##### Dataset entries #####

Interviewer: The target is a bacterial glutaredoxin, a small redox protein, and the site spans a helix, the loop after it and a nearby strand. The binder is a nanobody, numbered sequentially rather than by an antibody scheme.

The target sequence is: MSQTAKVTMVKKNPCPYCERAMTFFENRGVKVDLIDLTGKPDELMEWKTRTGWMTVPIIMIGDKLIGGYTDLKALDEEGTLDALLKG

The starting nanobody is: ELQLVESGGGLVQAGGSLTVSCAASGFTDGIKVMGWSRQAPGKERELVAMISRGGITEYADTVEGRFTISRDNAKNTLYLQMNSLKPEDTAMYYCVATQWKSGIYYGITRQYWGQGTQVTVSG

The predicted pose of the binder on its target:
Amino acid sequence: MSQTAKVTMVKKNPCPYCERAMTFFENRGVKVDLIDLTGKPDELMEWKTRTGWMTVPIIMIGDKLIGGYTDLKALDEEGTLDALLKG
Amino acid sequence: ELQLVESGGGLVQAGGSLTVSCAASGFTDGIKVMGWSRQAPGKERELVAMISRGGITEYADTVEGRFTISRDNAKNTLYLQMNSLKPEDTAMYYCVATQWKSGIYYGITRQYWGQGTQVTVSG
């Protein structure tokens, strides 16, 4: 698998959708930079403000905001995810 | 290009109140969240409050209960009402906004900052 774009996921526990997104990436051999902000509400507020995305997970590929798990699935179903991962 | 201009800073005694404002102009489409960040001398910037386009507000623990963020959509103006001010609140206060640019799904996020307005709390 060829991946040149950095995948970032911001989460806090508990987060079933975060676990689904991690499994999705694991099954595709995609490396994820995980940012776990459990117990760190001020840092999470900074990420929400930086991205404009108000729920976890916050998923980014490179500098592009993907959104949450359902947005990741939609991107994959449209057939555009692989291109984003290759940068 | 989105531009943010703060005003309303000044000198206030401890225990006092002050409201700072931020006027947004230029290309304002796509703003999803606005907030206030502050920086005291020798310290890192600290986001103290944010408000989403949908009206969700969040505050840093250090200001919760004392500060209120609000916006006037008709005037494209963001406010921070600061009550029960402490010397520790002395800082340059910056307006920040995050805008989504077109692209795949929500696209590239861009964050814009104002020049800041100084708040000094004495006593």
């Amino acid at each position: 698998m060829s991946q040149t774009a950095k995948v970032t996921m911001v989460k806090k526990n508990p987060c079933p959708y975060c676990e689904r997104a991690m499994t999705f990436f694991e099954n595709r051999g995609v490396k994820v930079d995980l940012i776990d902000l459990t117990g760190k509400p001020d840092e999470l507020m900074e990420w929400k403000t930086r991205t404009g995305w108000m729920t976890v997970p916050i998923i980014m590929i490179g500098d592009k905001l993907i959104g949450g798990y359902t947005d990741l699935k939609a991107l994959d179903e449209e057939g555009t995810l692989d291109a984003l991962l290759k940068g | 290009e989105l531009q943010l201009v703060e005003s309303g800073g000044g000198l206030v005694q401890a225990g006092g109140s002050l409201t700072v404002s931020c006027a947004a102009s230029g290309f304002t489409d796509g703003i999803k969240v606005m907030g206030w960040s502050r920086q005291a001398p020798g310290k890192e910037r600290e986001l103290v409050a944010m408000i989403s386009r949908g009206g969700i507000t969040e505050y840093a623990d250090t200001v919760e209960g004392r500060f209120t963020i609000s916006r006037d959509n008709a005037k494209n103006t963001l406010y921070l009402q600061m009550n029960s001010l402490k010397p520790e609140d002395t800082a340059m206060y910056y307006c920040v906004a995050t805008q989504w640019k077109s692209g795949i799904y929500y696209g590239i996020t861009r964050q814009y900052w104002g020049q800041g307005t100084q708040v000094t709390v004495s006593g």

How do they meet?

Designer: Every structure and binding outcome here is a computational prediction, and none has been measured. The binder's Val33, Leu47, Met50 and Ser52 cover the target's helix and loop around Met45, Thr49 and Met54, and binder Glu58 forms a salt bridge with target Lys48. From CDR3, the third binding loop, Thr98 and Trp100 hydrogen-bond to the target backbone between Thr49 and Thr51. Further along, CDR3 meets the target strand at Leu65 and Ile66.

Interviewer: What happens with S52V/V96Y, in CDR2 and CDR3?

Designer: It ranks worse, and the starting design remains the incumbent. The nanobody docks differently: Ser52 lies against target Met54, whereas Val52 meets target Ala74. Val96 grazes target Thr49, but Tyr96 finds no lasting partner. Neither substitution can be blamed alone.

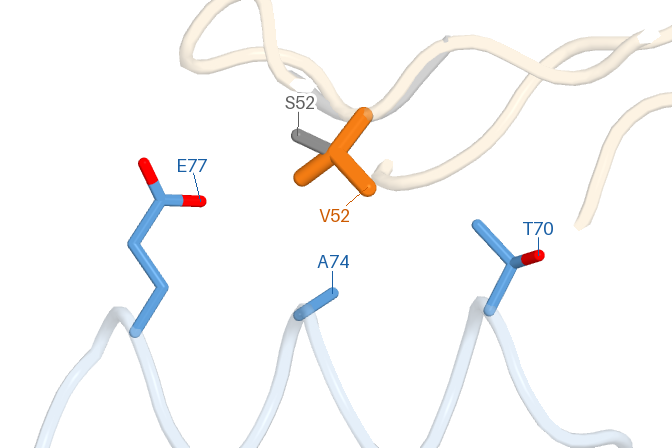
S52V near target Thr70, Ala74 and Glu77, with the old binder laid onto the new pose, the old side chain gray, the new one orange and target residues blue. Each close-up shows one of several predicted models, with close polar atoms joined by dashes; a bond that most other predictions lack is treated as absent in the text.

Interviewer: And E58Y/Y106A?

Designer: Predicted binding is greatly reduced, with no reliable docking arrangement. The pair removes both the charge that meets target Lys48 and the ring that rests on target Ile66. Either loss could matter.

#####

▸ To do
As the answer, set down only the lines from the data above between the one holding "acid at each" and the one holding "Designer: It ranks", inclusive, exactly as they read.

▸ Solution for this problem
């Amino acid at each position: 698998m060829s991946q040149t774009a950095k995948v970032t996921m911001v989460k806090k526990n508990p987060c079933p959708y975060c676990e689904r997104a991690m499994t999705f990436f694991e099954n595709r051999g995609v490396k994820v930079d995980l940012i776990d902000l459990t117990g760190k509400p001020d840092e999470l507020m900074e990420w929400k403000t930086r991205t404009g995305w108000m729920t976890v997970p916050i998923i980014m590929i490179g500098d592009k905001l993907i959104g949450g798990y359902t947005d990741l699935k939609a991107l994959d179903e449209e057939g555009t995810l692989d291109a984003l991962l290759k940068g | 290009e989105l531009q943010l201009v703060e005003s309303g800073g000044g000198l206030v005694q401890a225990g006092g109140s002050l409201t700072v404002s931020c006027a947004a102009s230029g290309f304002t489409d796509g703003i999803k969240v606005m907030g206030w960040s502050r920086q005291a001398p020798g310290k890192e910037r600290e986001l103290v409050a944010m408000i989403s386009r949908g009206g969700i507000t969040e505050y840093a623990d250090t200001v919760e209960g004392r500060f209120t963020i609000s916006r006037d959509n008709a005037k494209n103006t963001l406010y921070l009402q600061m009550n029960s001010l402490k010397p520790e609140d002395t800082a340059m206060y910056y307006c920040v906004a995050t805008q989504w640019k077109s692209g795949i799904y929500y696209g590239i996020t861009r964050q814009y900052w104002g020049q800041g307005t100084q708040v000094t709390v004495s006593g």

How do they meet?

Designer: Every structure and binding outcome here is a computational prediction, and none has been measured. The binder's Val33, Leu47, Met50 and Ser52 cover the target's helix and loop around Met45, Thr49 and Met54, and binder Glu58 forms a salt bridge with target Lys48. From CDR3, the third binding loop, Thr98 and Trp100 hydrogen-bond to the target backbone between Thr49 and Thr51. Further along, CDR3 meets the target strand at Leu65 and Ile66.

Interviewer: What happens with S52V/V96Y, in CDR2 and CDR3?

Designer: It ranks worse, and the starting design remains the incumbent. The nanobody docks differently: Ser52 lies against target Met54, whereas Val52 meets target Ala74. Val96 grazes target Thr49, but Tyr96 finds no lasting partner. Neither substitution can be blamed alone.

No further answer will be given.